# EXERCISE OBJECTIVE:
Output must match the records, character for character.

------ ENTRIES PROVIDED ------

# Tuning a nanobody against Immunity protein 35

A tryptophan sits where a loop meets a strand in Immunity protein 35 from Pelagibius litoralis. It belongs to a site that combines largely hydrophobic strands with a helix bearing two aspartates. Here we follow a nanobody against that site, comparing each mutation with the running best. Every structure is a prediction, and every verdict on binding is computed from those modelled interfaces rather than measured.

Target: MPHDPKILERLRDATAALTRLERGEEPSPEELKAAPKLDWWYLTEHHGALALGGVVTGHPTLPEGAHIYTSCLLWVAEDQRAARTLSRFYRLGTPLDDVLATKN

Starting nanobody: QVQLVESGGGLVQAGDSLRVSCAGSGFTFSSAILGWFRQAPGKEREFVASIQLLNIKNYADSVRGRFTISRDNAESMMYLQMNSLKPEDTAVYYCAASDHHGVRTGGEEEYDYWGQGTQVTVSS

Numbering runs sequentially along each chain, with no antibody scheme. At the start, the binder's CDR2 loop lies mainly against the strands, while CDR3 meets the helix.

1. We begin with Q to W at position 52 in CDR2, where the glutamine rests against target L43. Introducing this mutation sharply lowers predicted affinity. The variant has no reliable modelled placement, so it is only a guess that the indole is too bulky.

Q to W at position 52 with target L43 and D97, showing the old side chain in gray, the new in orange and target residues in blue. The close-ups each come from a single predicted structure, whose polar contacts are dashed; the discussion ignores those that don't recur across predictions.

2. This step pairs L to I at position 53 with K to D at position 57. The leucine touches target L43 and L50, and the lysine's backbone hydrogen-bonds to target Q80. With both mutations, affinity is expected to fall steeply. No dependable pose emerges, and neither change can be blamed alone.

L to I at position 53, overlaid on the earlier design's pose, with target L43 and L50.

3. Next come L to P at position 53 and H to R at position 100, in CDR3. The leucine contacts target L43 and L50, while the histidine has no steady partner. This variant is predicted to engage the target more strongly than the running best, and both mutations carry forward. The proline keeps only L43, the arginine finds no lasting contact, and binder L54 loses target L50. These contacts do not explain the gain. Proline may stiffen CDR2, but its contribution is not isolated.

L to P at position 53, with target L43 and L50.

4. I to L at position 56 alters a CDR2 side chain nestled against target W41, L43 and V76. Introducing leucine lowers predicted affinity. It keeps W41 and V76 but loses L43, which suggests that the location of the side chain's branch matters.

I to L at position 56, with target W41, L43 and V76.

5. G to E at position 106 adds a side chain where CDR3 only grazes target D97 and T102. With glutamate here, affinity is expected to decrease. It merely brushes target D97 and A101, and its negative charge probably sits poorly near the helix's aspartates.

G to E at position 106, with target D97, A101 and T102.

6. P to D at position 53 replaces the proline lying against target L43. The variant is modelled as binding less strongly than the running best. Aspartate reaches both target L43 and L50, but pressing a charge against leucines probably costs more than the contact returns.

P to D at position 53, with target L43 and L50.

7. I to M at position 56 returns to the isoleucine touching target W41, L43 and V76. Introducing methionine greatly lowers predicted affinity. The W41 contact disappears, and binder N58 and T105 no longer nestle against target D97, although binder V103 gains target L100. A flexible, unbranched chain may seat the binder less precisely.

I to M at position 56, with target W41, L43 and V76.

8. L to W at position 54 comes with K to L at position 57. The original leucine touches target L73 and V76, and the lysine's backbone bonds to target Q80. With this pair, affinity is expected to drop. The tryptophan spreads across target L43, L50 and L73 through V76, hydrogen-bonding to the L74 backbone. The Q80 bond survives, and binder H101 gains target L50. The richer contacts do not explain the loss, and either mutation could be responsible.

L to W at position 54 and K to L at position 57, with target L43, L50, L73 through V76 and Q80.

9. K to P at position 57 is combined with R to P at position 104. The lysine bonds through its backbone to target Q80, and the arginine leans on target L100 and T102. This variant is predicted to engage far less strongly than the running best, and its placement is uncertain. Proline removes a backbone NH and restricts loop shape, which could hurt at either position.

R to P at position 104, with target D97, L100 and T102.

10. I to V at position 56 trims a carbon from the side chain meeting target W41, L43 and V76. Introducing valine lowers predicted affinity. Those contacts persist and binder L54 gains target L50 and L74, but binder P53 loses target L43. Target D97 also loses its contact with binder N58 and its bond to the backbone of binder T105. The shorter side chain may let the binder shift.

------

# YOUR RESPONSE:
# Tuning a nanobody against Immunity protein 35

A tryptophan sits where a loop meets a strand in Immunity protein 35 from Pelagibius litoralis. It belongs to a site that combines largely hydrophobic strands with a helix bearing two aspartates. Here we follow a nanobody against that site, comparing each mutation with the running best. Every structure is a prediction, and every verdict on binding is computed from those modelled interfaces rather than measured.

Target: MPHDPKILERLRDATAALTRLERGEEPSPEELKAAPKLDWWYLTEHHGALALGGVVTGHPTLPEGAHIYTSCLLWVAEDQRAARTLSRFYRLGTPLDDVLATKN

Starting nanobody: QVQLVESGGGLVQAGDSLRVSCAGSGFTFSSAILGWFRQAPGKEREFVASIQLLNIKNYADSVRGRFTISRDNAESMMYLQMNSLKPEDTAVYYCAASDHHGVRTGGEEEYDYWGQGTQVTVSS

Numbering runs sequentially along each chain, with no antibody scheme. At the start, the binder's CDR2 loop lies mainly against the strands, while CDR3 meets the helix.

1. We begin with Q to W at position 52 in CDR2, where the glutamine rests against target L43. Introducing this mutation sharply lowers predicted affinity. The variant has no reliable modelled placement, so it is only a guess that the indole is too bulky.

Q to W at position 52 with target L43 and D97, showing the old side chain in gray, the new in orange and target residues in blue. The close-ups each come from a single predicted structure, whose polar contacts are dashed; the discussion ignores those that don't recur across predictions.

2. This step pairs L to I at position 53 with K to D at position 57. The leucine touches target L43 and L50, and the lysine's backbone hydrogen-bonds to target Q80. With both mutations, affinity is expected to fall steeply. No dependable pose emerges, and neither change can be blamed alone.

L to I at position 53, overlaid on the earlier design's pose, with target L43 and L50.

3. Next come L to P at position 53 and H to R at position 100, in CDR3. The leucine contacts target L43 and L50, while the histidine has no steady partner. This variant is predicted to engage the target more strongly than the running best, and both mutations carry forward. The proline keeps only L43, the arginine finds no lasting contact, and binder L54 loses target L50. These contacts do not explain the gain. Proline may stiffen CDR2, but its contribution is not isolated.

L to P at position 53, with target L43 and L50.

4. I to L at position 56 alters a CDR2 side chain nestled against target W41, L43 and V76. Introducing leucine lowers predicted affinity. It keeps W41 and V76 but loses L43, which suggests that the location of the side chain's branch matters.

I to L at position 56, with target W41, L43 and V76.

5. G to E at position 106 adds a side chain where CDR3 only grazes target D97 and T102. With glutamate here, affinity is expected to decrease. It merely brushes target D97 and A101, and its negative charge probably sits poorly near the helix's aspartates.

G to E at position 106, with target D97, A101 and T102.

6. P to D at position 53 replaces the proline lying against target L43. The variant is modelled as binding less strongly than the running best. Aspartate reaches both target L43 and L50, but pressing a charge against leucines probably costs more than the contact returns.

P to D at position 53, with target L43 and L50.

7. I to M at position 56 returns to the isoleucine touching target W41, L43 and V76. Introducing methionine greatly lowers predicted affinity. The W41 contact disappears, and binder N58 and T105 no longer nestle against target D97, although binder V103 gains target L100. A flexible, unbranched chain may seat the binder less precisely.

I to M at position 56, with target W41, L43 and V76.

8. L to W at position 54 comes with K to L at position 57. The original leucine touches target L73 and V76, and the lysine's backbone bonds to target Q80. With this pair, affinity is expected to drop. The tryptophan spreads across target L43, L50 and L73 through V76, hydrogen-bonding to the L74 backbone. The Q80 bond survives, and binder H101 gains target L50. The richer contacts do not explain the loss, and either mutation could be responsible.

L to W at position 54 and K to L at position 57, with target L43, L50, L73 through V76 and Q80.

9. K to P at position 57 is combined with R to P at position 104. The lysine bonds through its backbone to target Q80, and the arginine leans on target L100 and T102. This variant is predicted to engage far less strongly than the running best, and its placement is uncertain. Proline removes a backbone NH and restricts loop shape, which could hurt at either position.

R to P at position 104, with target D97, L100 and T102.

10. I to V at position 56 trims a carbon from the side chain meeting target W41, L43 and V76. Introducing valine lowers predicted affinity. Those contacts persist and binder L54 gains target L50 and L74, but binder P53 loses target L43. Target D97 also loses its contact with binder N58 and its bond to the backbone of binder T105. The shorter side chain may let the binder shift.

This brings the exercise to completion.